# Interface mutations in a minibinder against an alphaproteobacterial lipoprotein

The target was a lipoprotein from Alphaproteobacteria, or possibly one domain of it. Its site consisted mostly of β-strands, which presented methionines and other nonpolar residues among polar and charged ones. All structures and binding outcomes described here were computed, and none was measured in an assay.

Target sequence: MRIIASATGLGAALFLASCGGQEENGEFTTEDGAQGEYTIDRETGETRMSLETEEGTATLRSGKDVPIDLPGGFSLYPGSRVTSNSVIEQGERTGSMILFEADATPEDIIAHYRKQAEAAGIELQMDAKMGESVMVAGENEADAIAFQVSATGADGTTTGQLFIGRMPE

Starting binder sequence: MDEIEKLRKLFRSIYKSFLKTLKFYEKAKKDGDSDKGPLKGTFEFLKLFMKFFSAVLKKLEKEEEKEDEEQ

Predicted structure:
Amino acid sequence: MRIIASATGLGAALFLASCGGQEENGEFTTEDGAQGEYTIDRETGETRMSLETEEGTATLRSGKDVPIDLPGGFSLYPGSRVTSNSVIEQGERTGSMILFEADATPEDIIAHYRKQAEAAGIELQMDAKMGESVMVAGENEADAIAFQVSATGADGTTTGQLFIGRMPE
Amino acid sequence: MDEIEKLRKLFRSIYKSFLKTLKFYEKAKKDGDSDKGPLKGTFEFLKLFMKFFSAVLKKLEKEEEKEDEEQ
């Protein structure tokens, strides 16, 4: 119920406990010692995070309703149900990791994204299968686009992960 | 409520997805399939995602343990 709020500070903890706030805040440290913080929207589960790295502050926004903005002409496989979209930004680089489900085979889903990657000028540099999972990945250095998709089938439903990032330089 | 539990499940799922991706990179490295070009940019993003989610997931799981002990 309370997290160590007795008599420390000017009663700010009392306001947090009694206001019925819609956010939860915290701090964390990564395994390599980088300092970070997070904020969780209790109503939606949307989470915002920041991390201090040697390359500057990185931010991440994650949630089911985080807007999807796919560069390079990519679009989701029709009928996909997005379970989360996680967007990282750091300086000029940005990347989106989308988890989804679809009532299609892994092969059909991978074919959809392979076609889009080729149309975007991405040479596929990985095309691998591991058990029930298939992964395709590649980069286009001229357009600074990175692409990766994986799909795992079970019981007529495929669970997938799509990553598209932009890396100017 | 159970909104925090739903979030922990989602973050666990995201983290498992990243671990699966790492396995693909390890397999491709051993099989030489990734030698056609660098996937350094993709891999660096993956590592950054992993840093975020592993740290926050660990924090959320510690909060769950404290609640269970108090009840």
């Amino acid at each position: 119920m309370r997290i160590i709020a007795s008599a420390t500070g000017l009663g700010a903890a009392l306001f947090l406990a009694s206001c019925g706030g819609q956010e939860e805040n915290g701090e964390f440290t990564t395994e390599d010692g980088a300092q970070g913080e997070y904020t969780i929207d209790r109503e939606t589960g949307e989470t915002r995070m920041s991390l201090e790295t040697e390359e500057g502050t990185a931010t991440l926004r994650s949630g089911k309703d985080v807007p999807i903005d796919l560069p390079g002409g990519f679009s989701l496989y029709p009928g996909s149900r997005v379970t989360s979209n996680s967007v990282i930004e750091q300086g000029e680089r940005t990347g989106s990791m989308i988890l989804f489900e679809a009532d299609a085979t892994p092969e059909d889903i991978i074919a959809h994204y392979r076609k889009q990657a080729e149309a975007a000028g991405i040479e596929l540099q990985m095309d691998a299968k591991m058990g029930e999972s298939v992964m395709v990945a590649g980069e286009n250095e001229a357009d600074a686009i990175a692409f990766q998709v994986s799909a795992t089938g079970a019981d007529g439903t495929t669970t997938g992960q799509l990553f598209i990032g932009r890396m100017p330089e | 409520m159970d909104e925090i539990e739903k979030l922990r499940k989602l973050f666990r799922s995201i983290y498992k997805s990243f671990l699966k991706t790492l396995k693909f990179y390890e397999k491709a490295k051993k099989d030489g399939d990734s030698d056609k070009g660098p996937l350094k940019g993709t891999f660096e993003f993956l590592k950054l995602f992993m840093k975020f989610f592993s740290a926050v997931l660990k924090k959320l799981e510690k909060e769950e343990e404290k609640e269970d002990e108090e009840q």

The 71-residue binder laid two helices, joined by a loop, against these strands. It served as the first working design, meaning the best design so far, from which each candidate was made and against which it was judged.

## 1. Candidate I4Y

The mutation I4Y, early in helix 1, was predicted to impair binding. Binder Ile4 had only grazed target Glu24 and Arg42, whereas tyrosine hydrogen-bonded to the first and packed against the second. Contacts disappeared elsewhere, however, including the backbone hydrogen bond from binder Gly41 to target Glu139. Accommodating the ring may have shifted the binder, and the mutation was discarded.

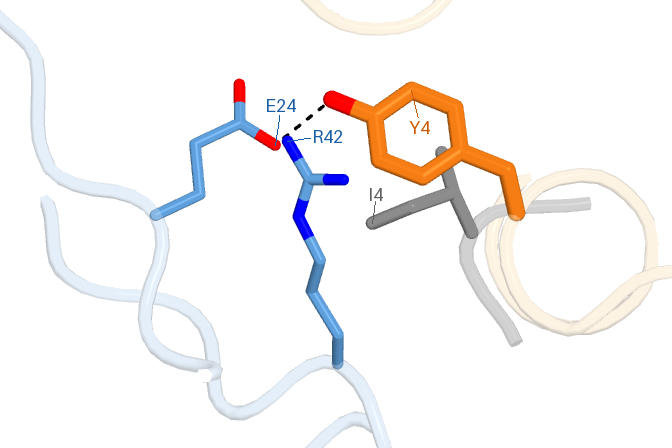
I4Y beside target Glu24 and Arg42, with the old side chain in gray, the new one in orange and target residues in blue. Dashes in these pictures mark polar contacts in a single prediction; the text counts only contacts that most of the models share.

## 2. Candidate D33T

━━━

Exercise instructions |
Each record should be printed again precisely, though not its pictures.

Finished exercise |
# Interface mutations in a minibinder against an alphaproteobacterial lipoprotein

The target was a lipoprotein from Alphaproteobacteria, or possibly one domain of it. Its site consisted mostly of β-strands, which presented methionines and other nonpolar residues among polar and charged ones. All structures and binding outcomes described here were computed, and none was measured in an assay.

Target sequence: MRIIASATGLGAALFLASCGGQEENGEFTTEDGAQGEYTIDRETGETRMSLETEEGTATLRSGKDVPIDLPGGFSLYPGSRVTSNSVIEQGERTGSMILFEADATPEDIIAHYRKQAEAAGIELQMDAKMGESVMVAGENEADAIAFQVSATGADGTTTGQLFIGRMPE

Starting binder sequence: MDEIEKLRKLFRSIYKSFLKTLKFYEKAKKDGDSDKGPLKGTFEFLKLFMKFFSAVLKKLEKEEEKEDEEQ

Predicted structure:
Amino acid sequence: MRIIASATGLGAALFLASCGGQEENGEFTTEDGAQGEYTIDRETGETRMSLETEEGTATLRSGKDVPIDLPGGFSLYPGSRVTSNSVIEQGERTGSMILFEADATPEDIIAHYRKQAEAAGIELQMDAKMGESVMVAGENEADAIAFQVSATGADGTTTGQLFIGRMPE
Amino acid sequence: MDEIEKLRKLFRSIYKSFLKTLKFYEKAKKDGDSDKGPLKGTFEFLKLFMKFFSAVLKKLEKEEEKEDEEQ
């Protein structure tokens, strides 16, 4: 119920406990010692995070309703149900990791994204299968686009992960 | 409520997805399939995602343990 709020500070903890706030805040440290913080929207589960790295502050926004903005002409496989979209930004680089489900085979889903990657000028540099999972990945250095998709089938439903990032330089 | 539990499940799922991706990179490295070009940019993003989610997931799981002990 309370997290160590007795008599420390000017009663700010009392306001947090009694206001019925819609956010939860915290701090964390990564395994390599980088300092970070997070904020969780209790109503939606949307989470915002920041991390201090040697390359500057990185931010991440994650949630089911985080807007999807796919560069390079990519679009989701029709009928996909997005379970989360996680967007990282750091300086000029940005990347989106989308988890989804679809009532299609892994092969059909991978074919959809392979076609889009080729149309975007991405040479596929990985095309691998591991058990029930298939992964395709590649980069286009001229357009600074990175692409990766994986799909795992079970019981007529495929669970997938799509990553598209932009890396100017 | 159970909104925090739903979030922990989602973050666990995201983290498992990243671990699966790492396995693909390890397999491709051993099989030489990734030698056609660098996937350094993709891999660096993956590592950054992993840093975020592993740290926050660990924090959320510690909060769950404290609640269970108090009840």
């Amino acid at each position: 119920m309370r997290i160590i709020a007795s008599a420390t500070g000017l009663g700010a903890a009392l306001f947090l406990a009694s206001c019925g706030g819609q956010e939860e805040n915290g701090e964390f440290t990564t395994e390599d010692g980088a300092q970070g913080e997070y904020t969780i929207d209790r109503e939606t589960g949307e989470t915002r995070m920041s991390l201090e790295t040697e390359e500057g502050t990185a931010t991440l926004r994650s949630g089911k309703d985080v807007p999807i903005d796919l560069p390079g002409g990519f679009s989701l496989y029709p009928g996909s149900r997005v379970t989360s979209n996680s967007v990282i930004e750091q300086g000029e680089r940005t990347g989106s990791m989308i988890l989804f489900e679809a009532d299609a085979t892994p092969e059909d889903i991978i074919a959809h994204y392979r076609k889009q990657a080729e149309a975007a000028g991405i040479e596929l540099q990985m095309d691998a299968k591991m058990g029930e999972s298939v992964m395709v990945a590649g980069e286009n250095e001229a357009d600074a686009i990175a692409f990766q998709v994986s799909a795992t089938g079970a019981d007529g439903t495929t669970t997938g992960q799509l990553f598209i990032g932009r890396m100017p330089e | 409520m159970d909104e925090i539990e739903k979030l922990r499940k989602l973050f666990r799922s995201i983290y498992k997805s990243f671990l699966k991706t790492l396995k693909f990179y390890e397999k491709a490295k051993k099989d030489g399939d990734s030698d056609k070009g660098p996937l350094k940019g993709t891999f660096e993003f993956l590592k950054l995602f992993m840093k975020f989610f592993s740290a926050v997931l660990k924090k959320l799981e510690k909060e769950e343990e404290k609640e269970d002990e108090e009840q």

The 71-residue binder laid two helices, joined by a loop, against these strands. It served as the first working design, meaning the best design so far, from which each candidate was made and against which it was judged.

## 1. Candidate I4Y

The mutation I4Y, early in helix 1, was predicted to impair binding. Binder Ile4 had only grazed target Glu24 and Arg42, whereas tyrosine hydrogen-bonded to the first and packed against the second. Contacts disappeared elsewhere, however, including the backbone hydrogen bond from binder Gly41 to target Glu139. Accommodating the ring may have shifted the binder, and the mutation was discarded.

I4Y beside target Glu24 and Arg42, with the old side chain in gray, the new one in orange and target residues in blue. Dashes in these pictures mark polar contacts in a single prediction; the text counts only contacts that most of the models share.

## 2. Candidate D33T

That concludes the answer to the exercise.